Hikaru Nagi-s 1st Anniversary Work A Gathering ... (2024)

The work is produced by a major studio (typically SOD Create, as she is an SOD star).

While Nagi has confirmed that the main story of A Gathering is complete (“Some stories are meant to be brief, like a single breath on a cold window”), they have hinted at two spin-off vignettes focusing on the Lamplighter (a mysterious side character who tends an unlit lantern in the corner of every room) and a short prose collection titled Things Overheard at the Waystation.

The final 40 pages are dedicated to a brand-new, continuous story told without words. A mysterious young girl (a new character named “Tsudoi,” which literally means “gathering”) walks through a twilight forest, and with each page, more characters join her. They do not speak. They do not interact directly. Yet, by the last page—a panoramic foldout—they are all sitting around a single, glowing campfire. It is haunting, beautiful, and open to interpretation. Hikaru Nagi-s 1st Anniversary Work A gathering ...
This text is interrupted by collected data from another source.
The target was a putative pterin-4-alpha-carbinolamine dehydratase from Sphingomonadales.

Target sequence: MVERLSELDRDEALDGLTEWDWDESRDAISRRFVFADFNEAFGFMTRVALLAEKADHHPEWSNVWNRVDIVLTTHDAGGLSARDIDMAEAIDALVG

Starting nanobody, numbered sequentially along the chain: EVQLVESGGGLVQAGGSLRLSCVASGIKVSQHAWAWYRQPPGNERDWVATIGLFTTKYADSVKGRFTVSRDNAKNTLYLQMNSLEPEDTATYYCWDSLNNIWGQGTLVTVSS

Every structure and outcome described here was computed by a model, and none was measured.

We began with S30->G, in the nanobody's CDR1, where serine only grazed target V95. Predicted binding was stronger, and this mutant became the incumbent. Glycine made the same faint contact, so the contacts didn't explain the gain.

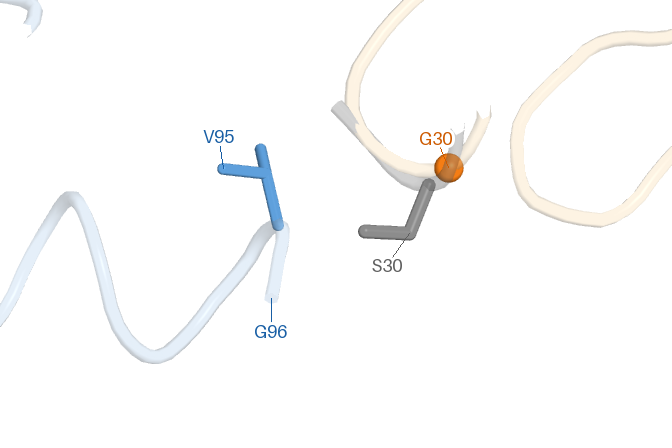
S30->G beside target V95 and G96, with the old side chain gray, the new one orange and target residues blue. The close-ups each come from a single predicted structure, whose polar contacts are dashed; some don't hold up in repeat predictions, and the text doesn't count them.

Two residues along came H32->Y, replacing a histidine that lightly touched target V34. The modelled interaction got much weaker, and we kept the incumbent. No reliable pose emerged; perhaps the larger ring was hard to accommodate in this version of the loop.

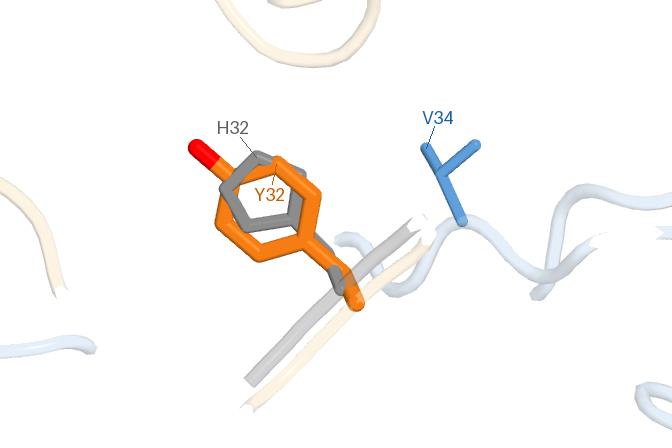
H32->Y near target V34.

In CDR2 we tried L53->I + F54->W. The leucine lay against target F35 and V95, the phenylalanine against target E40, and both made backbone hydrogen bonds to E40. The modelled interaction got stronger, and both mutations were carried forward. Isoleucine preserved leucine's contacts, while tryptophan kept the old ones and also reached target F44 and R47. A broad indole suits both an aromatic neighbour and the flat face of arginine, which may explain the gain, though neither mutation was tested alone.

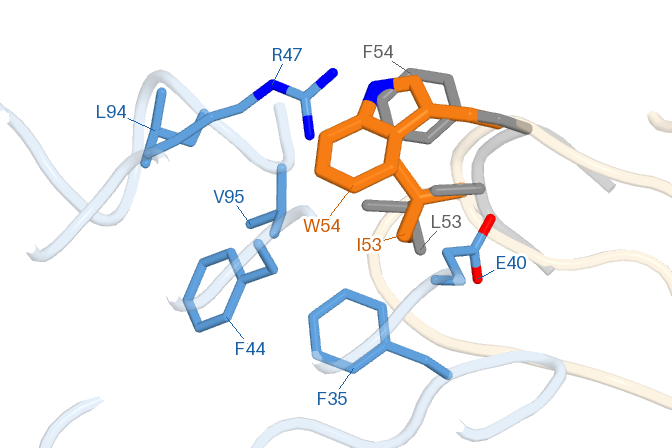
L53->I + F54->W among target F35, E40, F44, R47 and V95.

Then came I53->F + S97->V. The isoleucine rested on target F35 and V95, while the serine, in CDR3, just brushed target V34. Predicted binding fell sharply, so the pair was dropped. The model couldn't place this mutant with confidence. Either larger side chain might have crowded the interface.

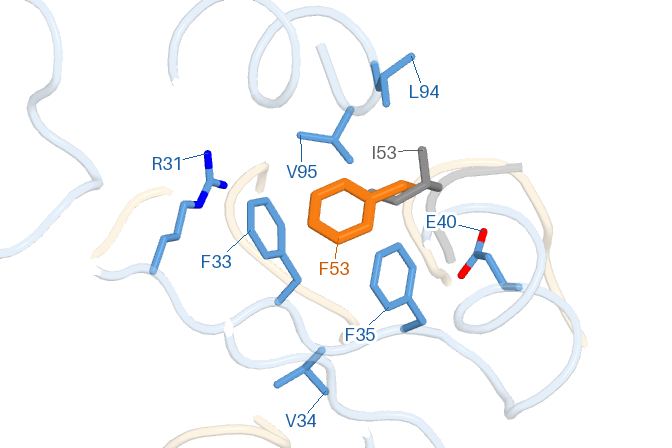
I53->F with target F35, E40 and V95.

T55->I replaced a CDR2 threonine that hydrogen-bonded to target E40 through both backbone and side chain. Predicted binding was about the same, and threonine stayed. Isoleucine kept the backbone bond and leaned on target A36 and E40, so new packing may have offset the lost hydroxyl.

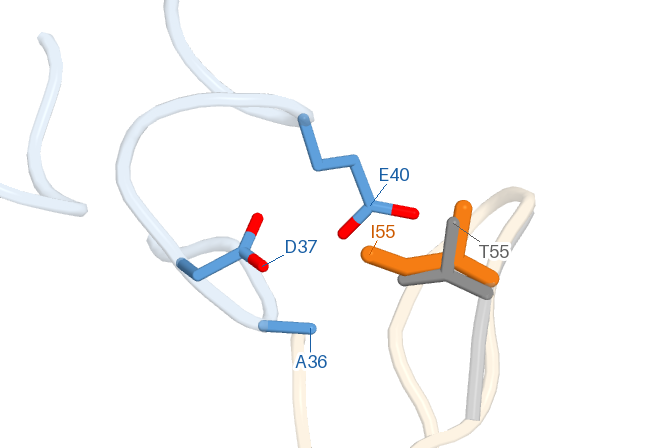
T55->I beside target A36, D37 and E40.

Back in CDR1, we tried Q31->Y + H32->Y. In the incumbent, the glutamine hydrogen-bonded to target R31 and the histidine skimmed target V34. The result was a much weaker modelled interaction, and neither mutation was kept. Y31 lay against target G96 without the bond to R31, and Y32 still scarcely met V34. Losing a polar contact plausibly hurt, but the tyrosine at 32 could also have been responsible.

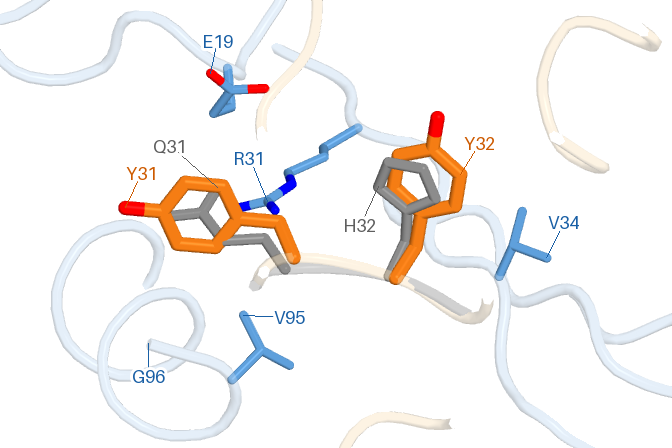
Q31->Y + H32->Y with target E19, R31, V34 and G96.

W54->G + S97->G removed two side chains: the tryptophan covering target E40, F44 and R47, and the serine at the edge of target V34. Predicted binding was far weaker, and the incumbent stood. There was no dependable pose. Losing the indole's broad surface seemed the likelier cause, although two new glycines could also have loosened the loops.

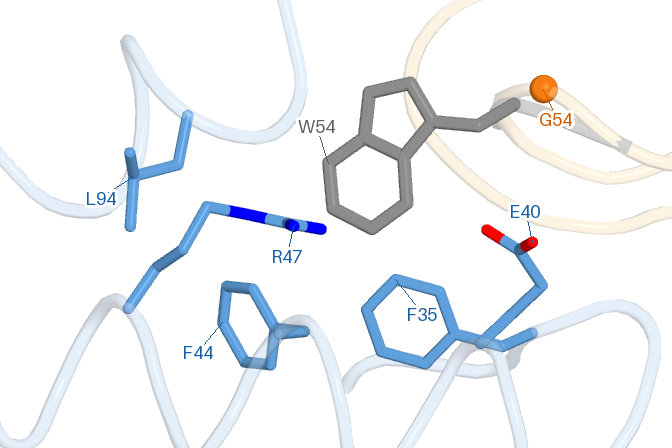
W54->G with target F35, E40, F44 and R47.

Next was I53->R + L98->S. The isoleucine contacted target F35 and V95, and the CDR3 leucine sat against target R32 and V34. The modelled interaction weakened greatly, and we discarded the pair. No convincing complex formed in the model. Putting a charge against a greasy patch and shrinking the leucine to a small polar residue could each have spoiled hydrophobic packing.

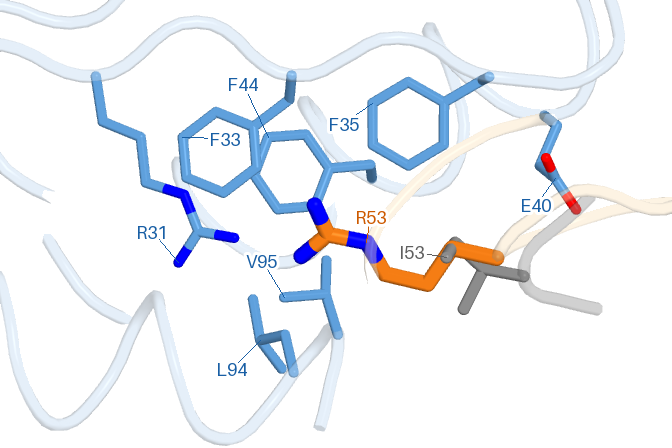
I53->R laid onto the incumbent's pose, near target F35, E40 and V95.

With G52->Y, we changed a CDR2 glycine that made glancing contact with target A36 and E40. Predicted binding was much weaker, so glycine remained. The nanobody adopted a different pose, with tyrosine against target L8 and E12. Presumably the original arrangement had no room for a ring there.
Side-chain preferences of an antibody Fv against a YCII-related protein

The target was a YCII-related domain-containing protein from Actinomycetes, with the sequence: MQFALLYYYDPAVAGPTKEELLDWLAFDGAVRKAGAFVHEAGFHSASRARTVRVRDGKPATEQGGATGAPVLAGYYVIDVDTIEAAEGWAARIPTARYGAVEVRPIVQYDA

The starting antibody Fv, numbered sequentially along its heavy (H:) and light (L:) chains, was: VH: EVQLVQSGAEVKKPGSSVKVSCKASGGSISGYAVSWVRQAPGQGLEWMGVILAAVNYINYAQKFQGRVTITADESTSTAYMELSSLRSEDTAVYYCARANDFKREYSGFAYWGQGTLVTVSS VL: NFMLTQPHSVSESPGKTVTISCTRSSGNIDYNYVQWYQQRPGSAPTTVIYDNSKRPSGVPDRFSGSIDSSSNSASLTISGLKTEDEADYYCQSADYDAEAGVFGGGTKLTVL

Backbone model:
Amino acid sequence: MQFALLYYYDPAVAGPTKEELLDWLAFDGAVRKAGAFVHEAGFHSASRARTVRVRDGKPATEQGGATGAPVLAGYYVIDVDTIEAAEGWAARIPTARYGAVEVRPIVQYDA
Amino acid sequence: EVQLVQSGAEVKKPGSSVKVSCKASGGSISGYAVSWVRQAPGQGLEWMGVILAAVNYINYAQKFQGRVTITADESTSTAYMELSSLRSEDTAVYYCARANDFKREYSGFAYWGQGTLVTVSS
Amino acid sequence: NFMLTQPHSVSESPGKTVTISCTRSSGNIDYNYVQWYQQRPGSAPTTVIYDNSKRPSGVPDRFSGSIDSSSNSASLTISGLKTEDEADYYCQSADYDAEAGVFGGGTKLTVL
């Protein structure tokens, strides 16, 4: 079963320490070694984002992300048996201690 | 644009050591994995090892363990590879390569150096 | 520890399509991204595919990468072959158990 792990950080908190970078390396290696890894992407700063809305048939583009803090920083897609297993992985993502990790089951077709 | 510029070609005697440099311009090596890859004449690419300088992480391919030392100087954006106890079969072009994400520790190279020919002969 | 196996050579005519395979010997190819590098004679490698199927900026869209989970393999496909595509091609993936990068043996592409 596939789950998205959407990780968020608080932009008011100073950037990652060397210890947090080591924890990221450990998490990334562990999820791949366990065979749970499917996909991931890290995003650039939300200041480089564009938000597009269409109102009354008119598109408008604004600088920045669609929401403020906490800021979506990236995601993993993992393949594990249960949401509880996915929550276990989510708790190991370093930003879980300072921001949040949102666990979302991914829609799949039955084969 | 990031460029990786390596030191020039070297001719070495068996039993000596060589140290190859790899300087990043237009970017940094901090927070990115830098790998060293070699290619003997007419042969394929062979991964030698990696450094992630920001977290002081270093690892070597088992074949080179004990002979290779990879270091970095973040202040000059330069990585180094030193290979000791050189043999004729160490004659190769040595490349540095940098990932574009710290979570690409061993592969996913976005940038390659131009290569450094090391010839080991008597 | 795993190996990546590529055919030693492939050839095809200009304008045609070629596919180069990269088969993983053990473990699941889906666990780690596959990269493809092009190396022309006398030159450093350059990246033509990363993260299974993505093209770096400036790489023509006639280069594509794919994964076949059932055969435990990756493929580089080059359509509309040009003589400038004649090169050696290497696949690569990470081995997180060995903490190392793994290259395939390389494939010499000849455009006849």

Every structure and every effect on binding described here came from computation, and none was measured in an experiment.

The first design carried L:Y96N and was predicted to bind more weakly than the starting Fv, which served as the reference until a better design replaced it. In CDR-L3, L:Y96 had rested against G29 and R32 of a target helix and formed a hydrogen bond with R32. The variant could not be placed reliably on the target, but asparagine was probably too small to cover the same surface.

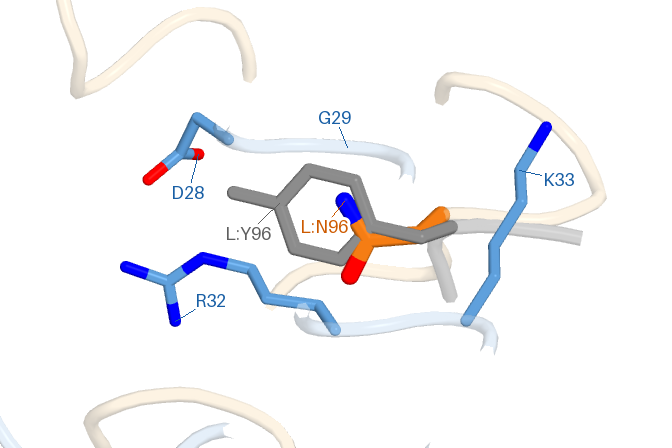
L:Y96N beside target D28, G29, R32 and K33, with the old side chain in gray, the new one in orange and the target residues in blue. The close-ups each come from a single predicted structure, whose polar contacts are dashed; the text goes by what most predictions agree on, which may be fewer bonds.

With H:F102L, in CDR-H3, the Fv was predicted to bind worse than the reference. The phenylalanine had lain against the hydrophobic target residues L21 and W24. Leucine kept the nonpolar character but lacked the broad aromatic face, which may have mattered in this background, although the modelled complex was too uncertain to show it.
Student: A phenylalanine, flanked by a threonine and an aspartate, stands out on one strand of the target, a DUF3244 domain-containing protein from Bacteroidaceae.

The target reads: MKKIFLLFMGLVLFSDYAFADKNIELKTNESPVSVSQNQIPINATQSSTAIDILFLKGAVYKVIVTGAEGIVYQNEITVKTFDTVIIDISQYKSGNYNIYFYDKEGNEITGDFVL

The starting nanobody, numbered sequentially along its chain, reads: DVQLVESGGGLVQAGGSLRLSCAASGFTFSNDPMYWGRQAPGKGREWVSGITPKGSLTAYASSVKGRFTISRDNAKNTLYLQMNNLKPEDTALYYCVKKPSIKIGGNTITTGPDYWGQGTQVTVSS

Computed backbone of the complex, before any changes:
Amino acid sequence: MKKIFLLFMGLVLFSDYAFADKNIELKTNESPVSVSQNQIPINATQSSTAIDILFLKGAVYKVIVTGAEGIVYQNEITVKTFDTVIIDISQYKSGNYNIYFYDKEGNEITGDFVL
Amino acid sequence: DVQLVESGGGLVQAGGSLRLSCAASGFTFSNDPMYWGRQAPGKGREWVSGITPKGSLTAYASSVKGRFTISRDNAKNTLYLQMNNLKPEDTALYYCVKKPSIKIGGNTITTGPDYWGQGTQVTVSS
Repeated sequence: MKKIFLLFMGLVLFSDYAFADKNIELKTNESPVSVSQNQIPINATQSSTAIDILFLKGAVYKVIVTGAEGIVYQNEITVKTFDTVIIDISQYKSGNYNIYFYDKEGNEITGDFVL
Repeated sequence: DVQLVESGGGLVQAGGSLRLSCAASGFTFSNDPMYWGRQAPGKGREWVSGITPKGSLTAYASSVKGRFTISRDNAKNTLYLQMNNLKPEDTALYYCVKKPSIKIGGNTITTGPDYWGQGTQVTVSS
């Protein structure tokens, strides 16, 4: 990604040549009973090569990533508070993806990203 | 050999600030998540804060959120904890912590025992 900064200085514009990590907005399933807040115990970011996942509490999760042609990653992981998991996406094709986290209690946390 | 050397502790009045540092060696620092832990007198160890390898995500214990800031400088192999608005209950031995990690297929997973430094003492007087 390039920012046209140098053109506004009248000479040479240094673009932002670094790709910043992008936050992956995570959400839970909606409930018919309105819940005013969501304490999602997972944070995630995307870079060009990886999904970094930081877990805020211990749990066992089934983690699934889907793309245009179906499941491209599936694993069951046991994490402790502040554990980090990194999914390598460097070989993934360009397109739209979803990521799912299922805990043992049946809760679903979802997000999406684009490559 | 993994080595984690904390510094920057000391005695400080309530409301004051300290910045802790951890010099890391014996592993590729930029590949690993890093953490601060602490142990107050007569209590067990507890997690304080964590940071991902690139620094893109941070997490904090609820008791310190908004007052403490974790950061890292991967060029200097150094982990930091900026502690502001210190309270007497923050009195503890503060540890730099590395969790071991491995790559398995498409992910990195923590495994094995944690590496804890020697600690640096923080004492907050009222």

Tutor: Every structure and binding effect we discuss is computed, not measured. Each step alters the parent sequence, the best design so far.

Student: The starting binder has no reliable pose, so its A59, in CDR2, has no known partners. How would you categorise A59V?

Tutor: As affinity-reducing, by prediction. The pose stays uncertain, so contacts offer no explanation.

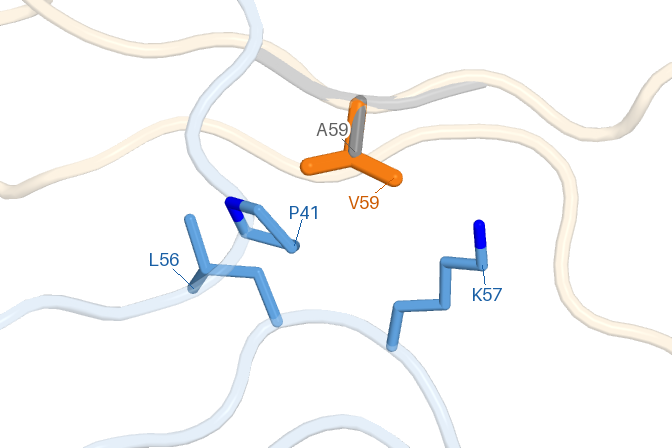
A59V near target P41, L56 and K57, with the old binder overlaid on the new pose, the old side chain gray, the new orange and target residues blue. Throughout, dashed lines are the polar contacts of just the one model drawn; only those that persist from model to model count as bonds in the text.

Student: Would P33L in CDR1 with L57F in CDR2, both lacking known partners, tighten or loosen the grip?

In an era of loud, fast-paced, plot-twist-a-minute entertainment, Hikaru Nagi did something radical: they slowed down.

From November 15–30, 2024, the Ginza Moegii Gallery in Tokyo is hosting a physical exhibition of the same name. Unlike a standard art display, the exhibition is immersive: The work is produced by a major studio

Tickets for the exhibition sold out within two hours of release, with scalped prices reaching ¥50,000 (approx. $330). Organizers have since added a livestream tour for international fans.

The core of the work is usually a high-fidelity reprint of every illustration, comic strip, or chapter released over the past 365 days. However, unlike the original social media posts, these are often: While Nagi has confirmed that the main story

A surprising inclusion: 10 pages of monochrome ink sketches and unfinished ideas. Nagi confesses in an afterword that “not every gathering needs to be loud.” These raw, unpolished drawings offer a vulnerable look at the creative process, including a rejected design for the mascot “Yoru no Hikari” that fans have since petitioned to be revived.

Hikaru Nagi’s 1st Anniversary Work redefines what a debut milestone can be. Traditionally, anniversary releases are retrospective—safe, curated, and backward-looking. A Gathering is retrospective and prospective simultaneously. It honors the past year’s work while boldly launching a new narrative (the Tsudoi storyline) that hints at a full graphic novel in Year 2.

Moreover, Nagi has set a precedent for community co-creation. The “Echoes” section, built from fan dreams, is not a gimmick. It is a philosophical statement: art grows in the soil of shared experience. Other emerging artists are already mimicking this model, but few will replicate Nagi’s sincerity.